Lost River Museum Commemorates Civil War
This year the Lost River Museum is exhibiting Civil War artifacts found in Hardy County. The Museum joins the nation in commemorating the 150th Anniversary of the Civil War with the exhibit and a series of special activities that are both informative and fun.
Jerry Dove and David Ingram have found most of the displayed relics within a few yards to a few miles from the Lost River Museum. They have determined that there was a Union camp in the Museum parking lot and a Confederate camp not far away. They use their knowledge of local actions and skirmishes to guide much of their metal detecting.

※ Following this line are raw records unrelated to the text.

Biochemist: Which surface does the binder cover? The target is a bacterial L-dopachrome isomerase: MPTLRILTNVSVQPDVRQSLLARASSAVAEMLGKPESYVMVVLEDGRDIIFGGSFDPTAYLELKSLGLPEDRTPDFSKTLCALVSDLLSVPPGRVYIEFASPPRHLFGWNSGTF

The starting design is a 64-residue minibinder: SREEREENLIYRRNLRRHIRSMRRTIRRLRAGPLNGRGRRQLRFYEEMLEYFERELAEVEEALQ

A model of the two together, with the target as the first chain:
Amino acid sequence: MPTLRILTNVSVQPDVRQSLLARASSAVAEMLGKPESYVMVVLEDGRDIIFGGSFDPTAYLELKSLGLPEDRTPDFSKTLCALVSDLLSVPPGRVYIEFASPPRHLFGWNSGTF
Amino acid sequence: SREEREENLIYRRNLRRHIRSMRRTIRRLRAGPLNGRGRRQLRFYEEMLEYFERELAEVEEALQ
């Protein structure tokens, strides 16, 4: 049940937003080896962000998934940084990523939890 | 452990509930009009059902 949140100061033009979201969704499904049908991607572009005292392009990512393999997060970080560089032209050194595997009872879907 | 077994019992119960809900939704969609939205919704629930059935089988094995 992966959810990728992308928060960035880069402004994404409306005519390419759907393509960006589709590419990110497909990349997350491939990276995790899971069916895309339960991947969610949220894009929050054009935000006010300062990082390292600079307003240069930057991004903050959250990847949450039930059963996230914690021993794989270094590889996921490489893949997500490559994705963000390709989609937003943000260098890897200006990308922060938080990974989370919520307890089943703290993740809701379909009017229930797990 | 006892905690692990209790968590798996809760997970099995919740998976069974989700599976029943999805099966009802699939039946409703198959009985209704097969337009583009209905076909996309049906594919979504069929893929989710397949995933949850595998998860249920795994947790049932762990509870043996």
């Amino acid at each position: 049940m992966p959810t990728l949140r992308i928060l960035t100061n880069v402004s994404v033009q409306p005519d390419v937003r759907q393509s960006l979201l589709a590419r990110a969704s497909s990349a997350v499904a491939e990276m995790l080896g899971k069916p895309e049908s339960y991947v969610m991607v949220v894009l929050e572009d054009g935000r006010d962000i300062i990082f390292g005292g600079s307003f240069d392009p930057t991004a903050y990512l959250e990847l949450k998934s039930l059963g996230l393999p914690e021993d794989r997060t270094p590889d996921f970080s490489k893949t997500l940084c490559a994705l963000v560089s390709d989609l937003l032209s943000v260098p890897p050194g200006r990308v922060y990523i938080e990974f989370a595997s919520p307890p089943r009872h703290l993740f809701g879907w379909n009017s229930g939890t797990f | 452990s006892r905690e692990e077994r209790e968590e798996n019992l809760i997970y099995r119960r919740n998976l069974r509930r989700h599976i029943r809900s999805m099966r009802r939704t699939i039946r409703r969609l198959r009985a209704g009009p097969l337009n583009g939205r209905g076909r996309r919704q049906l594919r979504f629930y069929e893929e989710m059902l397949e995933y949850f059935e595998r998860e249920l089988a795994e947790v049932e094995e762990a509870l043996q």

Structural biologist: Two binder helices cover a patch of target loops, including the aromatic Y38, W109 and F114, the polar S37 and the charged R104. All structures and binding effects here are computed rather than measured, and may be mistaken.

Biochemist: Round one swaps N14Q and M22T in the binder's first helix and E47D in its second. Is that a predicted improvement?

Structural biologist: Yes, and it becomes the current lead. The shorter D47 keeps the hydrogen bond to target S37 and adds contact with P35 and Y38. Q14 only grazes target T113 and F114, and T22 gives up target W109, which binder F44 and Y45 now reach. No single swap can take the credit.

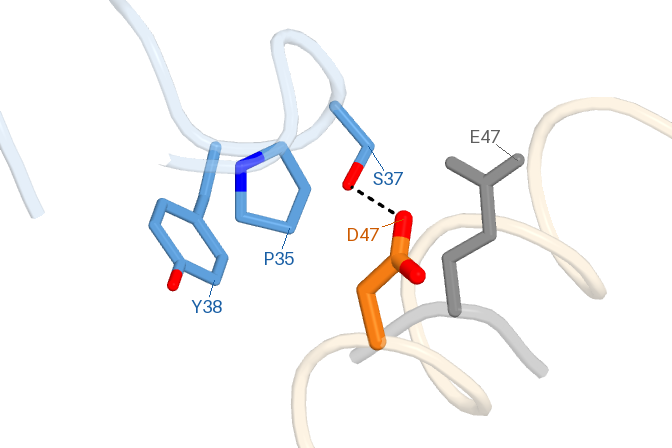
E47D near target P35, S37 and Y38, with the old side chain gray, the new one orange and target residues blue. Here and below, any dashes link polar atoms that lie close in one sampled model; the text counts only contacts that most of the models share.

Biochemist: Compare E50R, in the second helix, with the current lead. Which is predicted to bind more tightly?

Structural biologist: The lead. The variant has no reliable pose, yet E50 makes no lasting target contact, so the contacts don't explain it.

|This battered Civil War relic has a story to tell. Confederate soldiers preferred Union canteens to bulky Confederate ones. A Confederate soldier acquired this one and etched “VV” for Virginia Volunteers on the lip and a big “C” on the opposite side.
“You read about how the Civil War was a period of innovation in weaponry, but when you see the great diversity of bullets Dove and Ingram have found, the words on the page have real meaning,” museum guide Bill Powell says. “Kids love the big stuff—the cannonballs and artillery shells—but the little things like harmonica reeds, a thimble, and a chess piece help us think of the soldiers as people.”

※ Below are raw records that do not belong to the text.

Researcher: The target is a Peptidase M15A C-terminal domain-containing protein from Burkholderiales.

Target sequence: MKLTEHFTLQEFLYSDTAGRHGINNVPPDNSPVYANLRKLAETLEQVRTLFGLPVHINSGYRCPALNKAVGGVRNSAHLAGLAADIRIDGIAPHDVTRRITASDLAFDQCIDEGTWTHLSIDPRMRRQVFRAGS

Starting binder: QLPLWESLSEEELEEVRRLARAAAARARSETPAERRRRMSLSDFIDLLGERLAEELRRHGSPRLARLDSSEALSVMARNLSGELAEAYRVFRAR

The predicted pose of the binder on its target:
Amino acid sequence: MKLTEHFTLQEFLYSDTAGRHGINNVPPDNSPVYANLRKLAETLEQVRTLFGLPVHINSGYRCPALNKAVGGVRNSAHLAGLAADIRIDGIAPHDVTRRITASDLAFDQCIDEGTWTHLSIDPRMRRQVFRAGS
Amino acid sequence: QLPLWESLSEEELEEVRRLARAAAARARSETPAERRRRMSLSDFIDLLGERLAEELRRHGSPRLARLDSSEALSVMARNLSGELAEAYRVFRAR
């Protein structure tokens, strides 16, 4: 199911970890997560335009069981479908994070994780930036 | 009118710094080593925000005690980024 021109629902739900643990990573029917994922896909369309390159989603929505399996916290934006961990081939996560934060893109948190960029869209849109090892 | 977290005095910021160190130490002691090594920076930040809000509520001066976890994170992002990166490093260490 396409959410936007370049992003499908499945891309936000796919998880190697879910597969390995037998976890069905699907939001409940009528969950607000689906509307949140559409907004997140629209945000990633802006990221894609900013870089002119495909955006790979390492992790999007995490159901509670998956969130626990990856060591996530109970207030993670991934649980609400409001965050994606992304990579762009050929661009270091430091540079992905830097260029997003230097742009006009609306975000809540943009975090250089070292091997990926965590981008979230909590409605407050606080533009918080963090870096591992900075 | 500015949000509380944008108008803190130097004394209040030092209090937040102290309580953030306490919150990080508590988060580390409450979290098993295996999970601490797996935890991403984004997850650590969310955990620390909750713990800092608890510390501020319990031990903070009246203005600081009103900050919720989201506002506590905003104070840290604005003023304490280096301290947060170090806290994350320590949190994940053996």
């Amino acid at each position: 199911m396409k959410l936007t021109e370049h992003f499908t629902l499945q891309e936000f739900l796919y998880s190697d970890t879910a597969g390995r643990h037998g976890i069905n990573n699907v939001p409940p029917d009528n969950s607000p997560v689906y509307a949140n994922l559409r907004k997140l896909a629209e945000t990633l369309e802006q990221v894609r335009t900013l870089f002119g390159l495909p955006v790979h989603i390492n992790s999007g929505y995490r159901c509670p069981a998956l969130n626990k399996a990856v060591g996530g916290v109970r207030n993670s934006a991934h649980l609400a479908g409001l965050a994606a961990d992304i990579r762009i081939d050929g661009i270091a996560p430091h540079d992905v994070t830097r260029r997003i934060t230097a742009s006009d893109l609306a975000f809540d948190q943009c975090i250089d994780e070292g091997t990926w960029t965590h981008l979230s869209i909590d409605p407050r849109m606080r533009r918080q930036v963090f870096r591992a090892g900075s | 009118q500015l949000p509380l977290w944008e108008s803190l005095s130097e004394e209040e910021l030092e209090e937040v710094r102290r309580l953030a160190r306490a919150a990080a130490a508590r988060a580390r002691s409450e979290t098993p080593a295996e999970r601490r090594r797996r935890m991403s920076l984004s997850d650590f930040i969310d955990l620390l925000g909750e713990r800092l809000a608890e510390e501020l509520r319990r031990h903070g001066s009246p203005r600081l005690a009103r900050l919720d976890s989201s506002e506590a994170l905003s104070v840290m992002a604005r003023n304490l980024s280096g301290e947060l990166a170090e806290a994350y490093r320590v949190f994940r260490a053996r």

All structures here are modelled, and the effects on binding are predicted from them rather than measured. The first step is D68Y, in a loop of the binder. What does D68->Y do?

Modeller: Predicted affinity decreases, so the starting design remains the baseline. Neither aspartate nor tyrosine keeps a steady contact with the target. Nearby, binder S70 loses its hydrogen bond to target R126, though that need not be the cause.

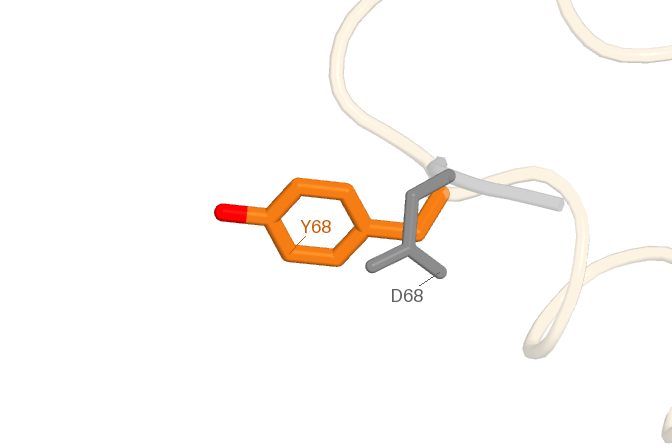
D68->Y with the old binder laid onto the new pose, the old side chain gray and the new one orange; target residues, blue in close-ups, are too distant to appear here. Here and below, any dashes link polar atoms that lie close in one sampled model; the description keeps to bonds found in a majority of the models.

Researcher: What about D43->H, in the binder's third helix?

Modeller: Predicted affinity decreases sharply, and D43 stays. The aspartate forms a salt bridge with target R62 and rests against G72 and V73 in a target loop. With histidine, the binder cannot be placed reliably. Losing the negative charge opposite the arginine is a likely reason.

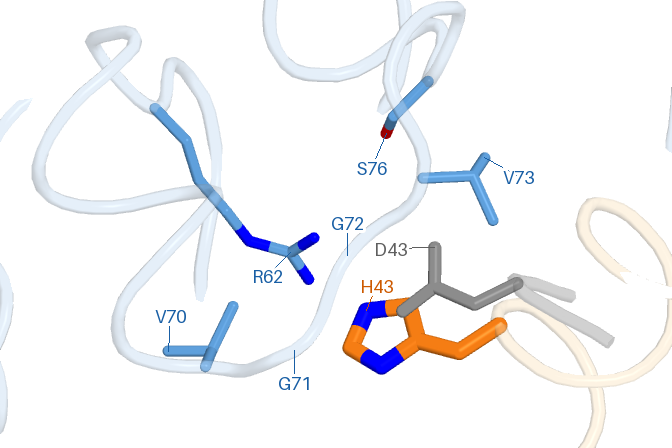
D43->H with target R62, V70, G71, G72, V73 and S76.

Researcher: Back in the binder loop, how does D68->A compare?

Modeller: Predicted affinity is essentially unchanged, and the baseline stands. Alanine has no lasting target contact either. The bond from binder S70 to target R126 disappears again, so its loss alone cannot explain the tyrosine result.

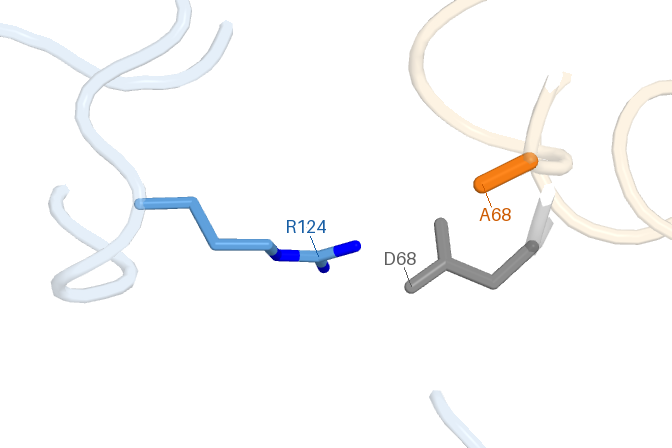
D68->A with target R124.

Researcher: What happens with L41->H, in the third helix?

An auto tour of some of the region's Civil War sites will take place on Saturday, July 30.
McNeill’s Rangers will return to their old territory to camp at the museum for two days of living history Saturday, August 13th and 14th. Soldiers will gather round their cook fires and the valley will again sound of rifle and cannon fire.
On August 20th, the Museum will hold a seminar on the Civil War with Joe Geiger, State Historian of West Virginia speaking on the unique story of West Virginia’s creation as a state. George Wunderlich, director of National Museum of Civil War Medicine, will relate the innovations of Civil War medicine to medical care our wounded in Iraq and Afghanistan receive on the battlefield today. Stephen French will share highlights from his award-winning The Jones-Imboden Raid Against the B & O Railroad. Wunderlich, who is also a maker of traditional banjos and an expert on minstrel music, will cap the day with a presentation and performance of Civil War era music
These programs are made possible with support from Hardy County Tour and Craft Association, the sponsor of Hardy County Heritage Weekend, The West Virginia Humanities Council, a state affiliate of the National Council for the Humanities, and donations from museum visitors.
The Lost River Museum welcomes visitors weekends from 10 to 5 pm Thursday through Sunday Memorial Day through October. It is located in the historic Harper Barn on SR 259 in Lost River, WV.
About the Museum
The Lost River Museum is located on the lower level of the 150-year-old barn it shares with the Artisans Cooperative.
The Museum reflects over 250 years of valley life from about 1750 when early settlers brought their few tools by packhorse and built log cabins with dirt or puncheon floors.
After the danger of Indian raids passed, farms flourished in the rich valley soils and craftsmen made most of their tools, furniture, and clothing here. Some families built plantations with fine homes. Newer immigrants began to settle the uplands, building a hard but self-reliant life.
Today the Museum displays a treasure trove of furniture, tools, textiles, photographs, and stories reflecting this heritage.
Every year it also features special exhibits of rare artifacts from private collections not otherwise seen by the public and weekend events where craftsmen demonstrate traditional and contemporary arts.